Every node in the trie can be thought to contain a flag indicating whether the word created by following the path from the root down to and including this node already represents a valid complete word. This flag is called the terminal flag, and if the flag is set, the node is called a terminal node. A terminal node is not necessarily a leaf node located at the end of a trie branch - it can very well be an internal node, too. As an example, in Figure 2, in the branch representing the word SHELLS, there are three valid words and thus three terminal nodes: SHE, SHELL, SHELLS, with the terminal nodes highlighted. Note how the terminal nodes in the SHELLS branch outline the prefixes of this word that are complete words in their own right - SHE, SHELL, SHELLS. Each terminal node in Figure 2 has a non-zero number put next to it; we will discuss the meaning of this number in a few moments.
Performing a lookup in a trie follows a simple algorithm, using the term current node to denote the node we have just reached during our walk in the trie:
- Set the current node to the root node.
- If the current node is a terminal node, remember it, forgetting any previously found terminal nodes.
- Attempt to descend from the current node to its child node that matches the next letter or digit in the key we are looking up.
- If there is no such child node, STOP. The most recently found terminal node represents the longest prefix match for the key.
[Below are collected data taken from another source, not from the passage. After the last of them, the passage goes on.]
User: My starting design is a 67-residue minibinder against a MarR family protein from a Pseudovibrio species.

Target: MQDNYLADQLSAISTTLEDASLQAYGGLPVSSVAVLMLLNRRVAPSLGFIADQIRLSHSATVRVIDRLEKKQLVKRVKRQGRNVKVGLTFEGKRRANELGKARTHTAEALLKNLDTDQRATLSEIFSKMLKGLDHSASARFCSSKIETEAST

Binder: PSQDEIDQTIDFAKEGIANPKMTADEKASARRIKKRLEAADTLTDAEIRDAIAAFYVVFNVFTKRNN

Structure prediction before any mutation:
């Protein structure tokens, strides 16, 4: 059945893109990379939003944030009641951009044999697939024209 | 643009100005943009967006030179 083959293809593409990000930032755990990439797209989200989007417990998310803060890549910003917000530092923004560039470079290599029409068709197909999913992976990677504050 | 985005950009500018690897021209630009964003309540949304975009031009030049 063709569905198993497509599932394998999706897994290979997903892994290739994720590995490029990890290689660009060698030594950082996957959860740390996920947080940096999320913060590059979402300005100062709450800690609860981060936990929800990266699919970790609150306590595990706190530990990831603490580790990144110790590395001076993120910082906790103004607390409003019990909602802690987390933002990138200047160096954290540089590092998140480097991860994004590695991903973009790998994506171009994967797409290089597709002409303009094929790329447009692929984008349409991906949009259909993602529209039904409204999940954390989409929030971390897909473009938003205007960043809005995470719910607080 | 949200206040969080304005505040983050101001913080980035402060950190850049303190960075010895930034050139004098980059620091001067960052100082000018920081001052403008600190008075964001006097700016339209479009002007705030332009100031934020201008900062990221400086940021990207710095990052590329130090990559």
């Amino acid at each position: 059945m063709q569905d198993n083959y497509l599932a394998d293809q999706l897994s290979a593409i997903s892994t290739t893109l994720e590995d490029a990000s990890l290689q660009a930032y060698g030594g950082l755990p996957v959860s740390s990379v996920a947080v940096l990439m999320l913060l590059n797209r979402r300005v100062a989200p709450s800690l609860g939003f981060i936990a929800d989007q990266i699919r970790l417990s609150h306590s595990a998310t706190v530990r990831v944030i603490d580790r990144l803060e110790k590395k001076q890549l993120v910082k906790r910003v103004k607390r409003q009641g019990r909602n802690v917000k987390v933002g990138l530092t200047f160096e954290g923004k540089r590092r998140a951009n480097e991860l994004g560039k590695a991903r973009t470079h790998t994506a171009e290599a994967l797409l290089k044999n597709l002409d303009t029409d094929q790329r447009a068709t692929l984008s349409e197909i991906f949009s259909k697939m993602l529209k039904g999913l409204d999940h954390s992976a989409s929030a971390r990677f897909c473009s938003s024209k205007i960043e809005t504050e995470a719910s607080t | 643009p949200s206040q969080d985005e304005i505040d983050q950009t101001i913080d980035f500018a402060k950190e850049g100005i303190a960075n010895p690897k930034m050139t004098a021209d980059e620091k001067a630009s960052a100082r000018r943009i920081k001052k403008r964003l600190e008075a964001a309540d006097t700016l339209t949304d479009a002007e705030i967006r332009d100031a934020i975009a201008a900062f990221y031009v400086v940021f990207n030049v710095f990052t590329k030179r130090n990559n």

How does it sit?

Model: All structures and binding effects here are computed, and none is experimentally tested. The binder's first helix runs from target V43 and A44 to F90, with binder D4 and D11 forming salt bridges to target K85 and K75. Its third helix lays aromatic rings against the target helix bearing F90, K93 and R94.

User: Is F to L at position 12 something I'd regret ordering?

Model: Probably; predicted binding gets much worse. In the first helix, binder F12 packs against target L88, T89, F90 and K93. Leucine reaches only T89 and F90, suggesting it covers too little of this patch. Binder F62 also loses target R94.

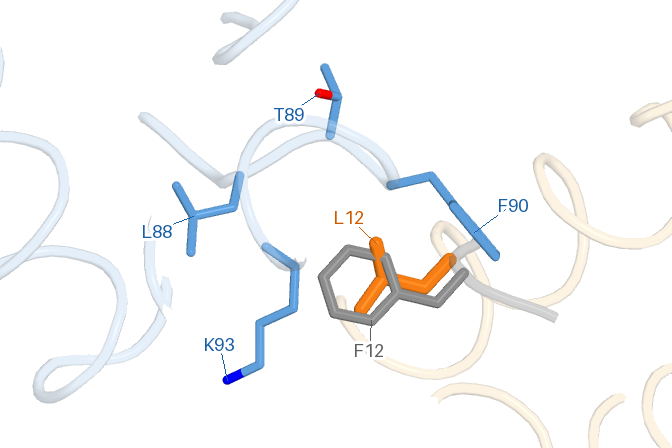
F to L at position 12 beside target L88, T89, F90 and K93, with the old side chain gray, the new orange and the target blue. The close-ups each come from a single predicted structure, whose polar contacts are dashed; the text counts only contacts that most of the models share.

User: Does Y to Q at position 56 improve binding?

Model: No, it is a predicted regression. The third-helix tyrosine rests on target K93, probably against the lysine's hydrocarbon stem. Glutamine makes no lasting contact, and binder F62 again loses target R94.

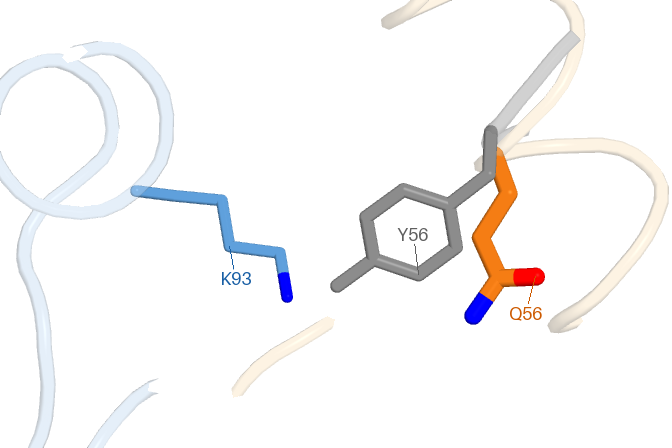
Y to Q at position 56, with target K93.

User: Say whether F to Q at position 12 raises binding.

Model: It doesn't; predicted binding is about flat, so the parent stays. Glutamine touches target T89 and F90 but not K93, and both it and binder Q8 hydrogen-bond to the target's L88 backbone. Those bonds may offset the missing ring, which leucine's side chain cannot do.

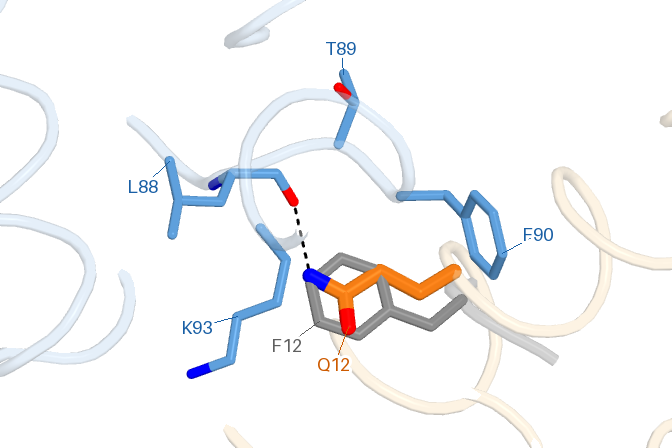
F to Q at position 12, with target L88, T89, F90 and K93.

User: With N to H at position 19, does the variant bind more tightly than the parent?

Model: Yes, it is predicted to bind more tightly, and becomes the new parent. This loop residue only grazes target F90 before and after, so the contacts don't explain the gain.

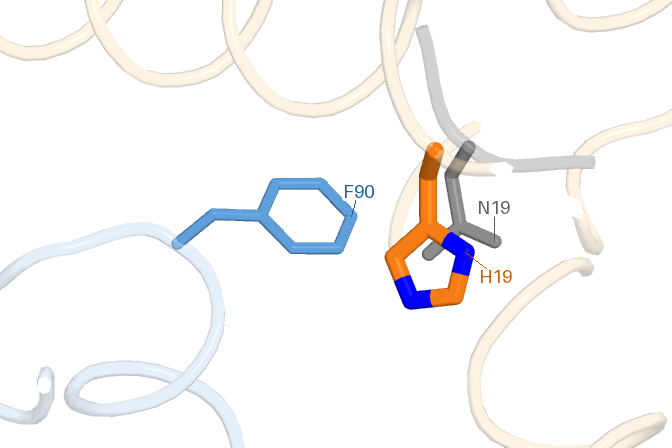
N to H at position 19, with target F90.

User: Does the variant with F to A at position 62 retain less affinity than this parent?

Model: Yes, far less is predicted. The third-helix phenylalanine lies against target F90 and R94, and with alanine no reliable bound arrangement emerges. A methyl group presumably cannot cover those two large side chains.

Otherwise, make the child node the new current node, and return to Step 2.
Let’s see how this algorithm would work if trying to find the word SHELTER:
Figure 3 - Looking up a string in a trie
- We start at the root node as the current node (Step 1). The root node is not a terminal node (it does not have a non-zero value shown in Figure 3), so we do not keep a special track of it (Step 2). Taking the first unprocessed letter from the word SHELTER, we attempt to find a child node of the current node for the letter S (Step 3), and since it exists, we descend into it and make it the new current node (Step 4, returning to Step 2).
- The current node (for letter S) is not a terminal node, so we do not keep a special track of it (Step 2). Taking the first unprocessed letter from the word SHELTER, we attempt to find a child node of the current node for the letter H (Step 3), and since it exists, we descend into it and make it the new current node (Step 4, returning to Step 2).
- The current node (for letter H) is not a terminal node, so we do not keep a special track of it (Step 2). Taking the first unprocessed letter from the word SHELTER, we attempt to find a child node of the current node for the letter E (Step 3), and since it exists, we descend into it and make it the new current node (Step 4, returning to Step 2).
- The current node (for letter E) is a terminal node, so we remember it (Step 2). Taking the first unprocessed letter from the word SHELTER, we attempt to find a child node of the current node for the letter L (Step 3), and since it exists, we descend into it and make it the new current node (Step 4, returning to Step 2).
- The current node (for letter L) is not a terminal node, so we do not keep a special track of it (Step 2). Taking the first unprocessed letter from the word SHELTER, we attempt to find a child node of the current node for the letter T (Step 3). However, such child node does not exist. The lookup therefore ends here (Step 4), and the longest prefix match produced by the lookup is the word SHE that ends in the most recently found terminal node.
Figure 4 - Finding a terminal node
So far, we have not commented on the meaning of the numbers indicated at the terminal nodes. Truth is, they can be anything - they are the actual values we are trying to access by looking them up using the keys. For our purposes, they will represent pointers to objects (values) stored somewhere in memory that are indexed by the keys in the trie. In fact, some documents insist that a trie must not contain the values associated with the keys in the nodes themselves, rather, it must only point to them. This is not a correct description of a trie; however, many trie implementations indeed put only pointers to the values into the nodes, rather than having the values put directly into the nodes, since this has many advantages from the software engineering perspective.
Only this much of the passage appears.